- Your objective -
Nothing but an exact repetition of the entries should appear in the answer.

[Collected data]
--- START ---

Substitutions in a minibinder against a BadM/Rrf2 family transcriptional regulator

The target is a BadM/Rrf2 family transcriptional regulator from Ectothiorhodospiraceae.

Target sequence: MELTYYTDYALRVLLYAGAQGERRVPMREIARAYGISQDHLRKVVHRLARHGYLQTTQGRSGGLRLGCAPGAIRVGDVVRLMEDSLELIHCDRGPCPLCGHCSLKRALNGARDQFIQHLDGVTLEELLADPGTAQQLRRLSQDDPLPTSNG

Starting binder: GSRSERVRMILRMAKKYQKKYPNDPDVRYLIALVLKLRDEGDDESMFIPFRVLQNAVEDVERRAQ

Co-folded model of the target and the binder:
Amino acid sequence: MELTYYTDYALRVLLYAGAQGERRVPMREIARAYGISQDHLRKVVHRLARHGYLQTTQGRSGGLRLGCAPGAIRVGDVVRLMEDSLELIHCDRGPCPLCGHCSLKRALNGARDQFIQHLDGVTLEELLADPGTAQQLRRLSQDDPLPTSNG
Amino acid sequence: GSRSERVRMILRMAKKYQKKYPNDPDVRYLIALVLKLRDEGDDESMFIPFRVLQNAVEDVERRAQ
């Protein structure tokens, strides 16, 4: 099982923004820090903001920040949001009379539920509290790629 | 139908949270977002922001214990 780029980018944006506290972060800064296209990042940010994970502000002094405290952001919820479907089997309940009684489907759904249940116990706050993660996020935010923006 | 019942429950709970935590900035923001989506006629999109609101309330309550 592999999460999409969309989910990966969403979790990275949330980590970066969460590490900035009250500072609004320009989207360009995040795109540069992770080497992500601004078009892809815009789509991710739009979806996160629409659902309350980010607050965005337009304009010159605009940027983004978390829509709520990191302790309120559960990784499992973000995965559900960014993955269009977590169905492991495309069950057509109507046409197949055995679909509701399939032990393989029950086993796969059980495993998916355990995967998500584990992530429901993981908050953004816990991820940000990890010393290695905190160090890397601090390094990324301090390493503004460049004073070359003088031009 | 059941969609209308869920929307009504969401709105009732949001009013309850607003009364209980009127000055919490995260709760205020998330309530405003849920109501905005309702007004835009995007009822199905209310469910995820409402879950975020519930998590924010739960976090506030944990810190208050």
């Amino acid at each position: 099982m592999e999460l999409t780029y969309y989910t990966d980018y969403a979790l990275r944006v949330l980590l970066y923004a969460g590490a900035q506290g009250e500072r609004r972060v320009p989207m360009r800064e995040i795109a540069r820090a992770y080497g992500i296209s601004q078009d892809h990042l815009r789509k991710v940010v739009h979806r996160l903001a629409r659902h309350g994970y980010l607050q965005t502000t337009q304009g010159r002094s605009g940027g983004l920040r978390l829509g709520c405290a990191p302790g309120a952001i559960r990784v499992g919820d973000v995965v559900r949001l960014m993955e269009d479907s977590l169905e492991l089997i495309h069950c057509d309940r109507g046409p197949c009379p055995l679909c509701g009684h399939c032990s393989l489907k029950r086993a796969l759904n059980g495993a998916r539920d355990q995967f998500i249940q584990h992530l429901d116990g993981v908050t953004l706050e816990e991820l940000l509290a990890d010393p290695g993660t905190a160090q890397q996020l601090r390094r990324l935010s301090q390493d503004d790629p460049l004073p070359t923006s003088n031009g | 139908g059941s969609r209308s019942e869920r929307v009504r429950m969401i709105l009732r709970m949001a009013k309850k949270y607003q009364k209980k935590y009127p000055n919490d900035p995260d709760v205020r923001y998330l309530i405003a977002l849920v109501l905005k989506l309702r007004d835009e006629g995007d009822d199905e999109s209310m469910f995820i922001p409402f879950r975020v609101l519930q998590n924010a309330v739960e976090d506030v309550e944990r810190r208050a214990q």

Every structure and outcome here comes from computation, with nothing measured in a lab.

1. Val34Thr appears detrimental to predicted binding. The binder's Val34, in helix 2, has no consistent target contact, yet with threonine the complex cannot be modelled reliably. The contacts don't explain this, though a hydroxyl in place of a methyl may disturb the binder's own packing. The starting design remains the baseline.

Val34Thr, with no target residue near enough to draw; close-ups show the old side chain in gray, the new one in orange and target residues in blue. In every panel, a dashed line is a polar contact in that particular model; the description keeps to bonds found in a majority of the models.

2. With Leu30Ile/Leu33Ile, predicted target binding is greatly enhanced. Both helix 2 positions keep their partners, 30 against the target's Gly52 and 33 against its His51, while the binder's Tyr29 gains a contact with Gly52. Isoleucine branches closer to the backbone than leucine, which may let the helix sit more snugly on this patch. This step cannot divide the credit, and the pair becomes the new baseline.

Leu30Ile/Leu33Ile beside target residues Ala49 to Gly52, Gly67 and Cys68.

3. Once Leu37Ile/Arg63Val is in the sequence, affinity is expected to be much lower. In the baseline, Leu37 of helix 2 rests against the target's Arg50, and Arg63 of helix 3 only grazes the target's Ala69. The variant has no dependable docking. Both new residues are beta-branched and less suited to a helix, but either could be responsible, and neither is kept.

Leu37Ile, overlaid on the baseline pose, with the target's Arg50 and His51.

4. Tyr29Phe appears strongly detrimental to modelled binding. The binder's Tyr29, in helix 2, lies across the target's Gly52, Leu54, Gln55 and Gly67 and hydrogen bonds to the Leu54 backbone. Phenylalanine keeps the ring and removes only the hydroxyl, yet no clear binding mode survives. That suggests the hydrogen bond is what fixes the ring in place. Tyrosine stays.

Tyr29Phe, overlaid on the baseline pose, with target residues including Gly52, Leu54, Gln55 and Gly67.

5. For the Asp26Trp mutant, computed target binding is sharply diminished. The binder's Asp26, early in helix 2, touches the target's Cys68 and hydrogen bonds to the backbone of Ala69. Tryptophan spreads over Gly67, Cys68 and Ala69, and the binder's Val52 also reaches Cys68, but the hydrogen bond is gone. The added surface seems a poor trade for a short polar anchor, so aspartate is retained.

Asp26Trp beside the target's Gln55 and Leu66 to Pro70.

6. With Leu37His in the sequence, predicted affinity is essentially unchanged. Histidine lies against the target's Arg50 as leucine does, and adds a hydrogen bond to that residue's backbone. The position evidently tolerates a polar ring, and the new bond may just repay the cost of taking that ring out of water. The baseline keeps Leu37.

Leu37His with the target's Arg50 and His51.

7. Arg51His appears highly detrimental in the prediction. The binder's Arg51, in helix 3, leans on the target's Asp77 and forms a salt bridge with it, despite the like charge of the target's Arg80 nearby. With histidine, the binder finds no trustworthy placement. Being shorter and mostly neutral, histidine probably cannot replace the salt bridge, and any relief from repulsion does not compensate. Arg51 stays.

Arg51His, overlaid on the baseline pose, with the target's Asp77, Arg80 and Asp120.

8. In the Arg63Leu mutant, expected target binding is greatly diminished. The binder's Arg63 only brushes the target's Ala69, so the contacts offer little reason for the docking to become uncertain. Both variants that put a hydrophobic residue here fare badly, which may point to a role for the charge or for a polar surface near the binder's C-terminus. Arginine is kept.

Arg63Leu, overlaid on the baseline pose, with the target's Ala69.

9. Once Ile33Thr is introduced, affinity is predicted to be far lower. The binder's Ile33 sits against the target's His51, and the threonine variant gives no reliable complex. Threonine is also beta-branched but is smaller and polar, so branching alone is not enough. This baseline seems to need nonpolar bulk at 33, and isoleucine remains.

--- END ---

- Completed exercise -
Substitutions in a minibinder against a BadM/Rrf2 family transcriptional regulator

The target is a BadM/Rrf2 family transcriptional regulator from Ectothiorhodospiraceae.

Target sequence: MELTYYTDYALRVLLYAGAQGERRVPMREIARAYGISQDHLRKVVHRLARHGYLQTTQGRSGGLRLGCAPGAIRVGDVVRLMEDSLELIHCDRGPCPLCGHCSLKRALNGARDQFIQHLDGVTLEELLADPGTAQQLRRLSQDDPLPTSNG

Starting binder: GSRSERVRMILRMAKKYQKKYPNDPDVRYLIALVLKLRDEGDDESMFIPFRVLQNAVEDVERRAQ

Co-folded model of the target and the binder:
Amino acid sequence: MELTYYTDYALRVLLYAGAQGERRVPMREIARAYGISQDHLRKVVHRLARHGYLQTTQGRSGGLRLGCAPGAIRVGDVVRLMEDSLELIHCDRGPCPLCGHCSLKRALNGARDQFIQHLDGVTLEELLADPGTAQQLRRLSQDDPLPTSNG
Amino acid sequence: GSRSERVRMILRMAKKYQKKYPNDPDVRYLIALVLKLRDEGDDESMFIPFRVLQNAVEDVERRAQ
């Protein structure tokens, strides 16, 4: 099982923004820090903001920040949001009379539920509290790629 | 139908949270977002922001214990 780029980018944006506290972060800064296209990042940010994970502000002094405290952001919820479907089997309940009684489907759904249940116990706050993660996020935010923006 | 019942429950709970935590900035923001989506006629999109609101309330309550 592999999460999409969309989910990966969403979790990275949330980590970066969460590490900035009250500072609004320009989207360009995040795109540069992770080497992500601004078009892809815009789509991710739009979806996160629409659902309350980010607050965005337009304009010159605009940027983004978390829509709520990191302790309120559960990784499992973000995965559900960014993955269009977590169905492991495309069950057509109507046409197949055995679909509701399939032990393989029950086993796969059980495993998916355990995967998500584990992530429901993981908050953004816990991820940000990890010393290695905190160090890397601090390094990324301090390493503004460049004073070359003088031009 | 059941969609209308869920929307009504969401709105009732949001009013309850607003009364209980009127000055919490995260709760205020998330309530405003849920109501905005309702007004835009995007009822199905209310469910995820409402879950975020519930998590924010739960976090506030944990810190208050």
């Amino acid at each position: 099982m592999e999460l999409t780029y969309y989910t990966d980018y969403a979790l990275r944006v949330l980590l970066y923004a969460g590490a900035q506290g009250e500072r609004r972060v320009p989207m360009r800064e995040i795109a540069r820090a992770y080497g992500i296209s601004q078009d892809h990042l815009r789509k991710v940010v739009h979806r996160l903001a629409r659902h309350g994970y980010l607050q965005t502000t337009q304009g010159r002094s605009g940027g983004l920040r978390l829509g709520c405290a990191p302790g309120a952001i559960r990784v499992g919820d973000v995965v559900r949001l960014m993955e269009d479907s977590l169905e492991l089997i495309h069950c057509d309940r109507g046409p197949c009379p055995l679909c509701g009684h399939c032990s393989l489907k029950r086993a796969l759904n059980g495993a998916r539920d355990q995967f998500i249940q584990h992530l429901d116990g993981v908050t953004l706050e816990e991820l940000l509290a990890d010393p290695g993660t905190a160090q890397q996020l601090r390094r990324l935010s301090q390493d503004d790629p460049l004073p070359t923006s003088n031009g | 139908g059941s969609r209308s019942e869920r929307v009504r429950m969401i709105l009732r709970m949001a009013k309850k949270y607003q009364k209980k935590y009127p000055n919490d900035p995260d709760v205020r923001y998330l309530i405003a977002l849920v109501l905005k989506l309702r007004d835009e006629g995007d009822d199905e999109s209310m469910f995820i922001p409402f879950r975020v609101l519930q998590n924010a309330v739960e976090d506030v309550e944990r810190r208050a214990q």

Every structure and outcome here comes from computation, with nothing measured in a lab.

1. Val34Thr appears detrimental to predicted binding. The binder's Val34, in helix 2, has no consistent target contact, yet with threonine the complex cannot be modelled reliably. The contacts don't explain this, though a hydroxyl in place of a methyl may disturb the binder's own packing. The starting design remains the baseline.

Val34Thr, with no target residue near enough to draw; close-ups show the old side chain in gray, the new one in orange and target residues in blue. In every panel, a dashed line is a polar contact in that particular model; the description keeps to bonds found in a majority of the models.

2. With Leu30Ile/Leu33Ile, predicted target binding is greatly enhanced. Both helix 2 positions keep their partners, 30 against the target's Gly52 and 33 against its His51, while the binder's Tyr29 gains a contact with Gly52. Isoleucine branches closer to the backbone than leucine, which may let the helix sit more snugly on this patch. This step cannot divide the credit, and the pair becomes the new baseline.

Leu30Ile/Leu33Ile beside target residues Ala49 to Gly52, Gly67 and Cys68.

3. Once Leu37Ile/Arg63Val is in the sequence, affinity is expected to be much lower. In the baseline, Leu37 of helix 2 rests against the target's Arg50, and Arg63 of helix 3 only grazes the target's Ala69. The variant has no dependable docking. Both new residues are beta-branched and less suited to a helix, but either could be responsible, and neither is kept.

Leu37Ile, overlaid on the baseline pose, with the target's Arg50 and His51.

4. Tyr29Phe appears strongly detrimental to modelled binding. The binder's Tyr29, in helix 2, lies across the target's Gly52, Leu54, Gln55 and Gly67 and hydrogen bonds to the Leu54 backbone. Phenylalanine keeps the ring and removes only the hydroxyl, yet no clear binding mode survives. That suggests the hydrogen bond is what fixes the ring in place. Tyrosine stays.

Tyr29Phe, overlaid on the baseline pose, with target residues including Gly52, Leu54, Gln55 and Gly67.

5. For the Asp26Trp mutant, computed target binding is sharply diminished. The binder's Asp26, early in helix 2, touches the target's Cys68 and hydrogen bonds to the backbone of Ala69. Tryptophan spreads over Gly67, Cys68 and Ala69, and the binder's Val52 also reaches Cys68, but the hydrogen bond is gone. The added surface seems a poor trade for a short polar anchor, so aspartate is retained.

Asp26Trp beside the target's Gln55 and Leu66 to Pro70.

6. With Leu37His in the sequence, predicted affinity is essentially unchanged. Histidine lies against the target's Arg50 as leucine does, and adds a hydrogen bond to that residue's backbone. The position evidently tolerates a polar ring, and the new bond may just repay the cost of taking that ring out of water. The baseline keeps Leu37.

Leu37His with the target's Arg50 and His51.

7. Arg51His appears highly detrimental in the prediction. The binder's Arg51, in helix 3, leans on the target's Asp77 and forms a salt bridge with it, despite the like charge of the target's Arg80 nearby. With histidine, the binder finds no trustworthy placement. Being shorter and mostly neutral, histidine probably cannot replace the salt bridge, and any relief from repulsion does not compensate. Arg51 stays.

Arg51His, overlaid on the baseline pose, with the target's Asp77, Arg80 and Asp120.

8. In the Arg63Leu mutant, expected target binding is greatly diminished. The binder's Arg63 only brushes the target's Ala69, so the contacts offer little reason for the docking to become uncertain. Both variants that put a hydrophobic residue here fare badly, which may point to a role for the charge or for a polar surface near the binder's C-terminus. Arginine is kept.

Arg63Leu, overlaid on the baseline pose, with the target's Ala69.

9. Once Ile33Thr is introduced, affinity is predicted to be far lower. The binder's Ile33 sits against the target's His51, and the threonine variant gives no reliable complex. Threonine is also beta-branched but is smaller and polar, so branching alone is not enough. This baseline seems to need nonpolar bulk at 33, and isoleucine remains.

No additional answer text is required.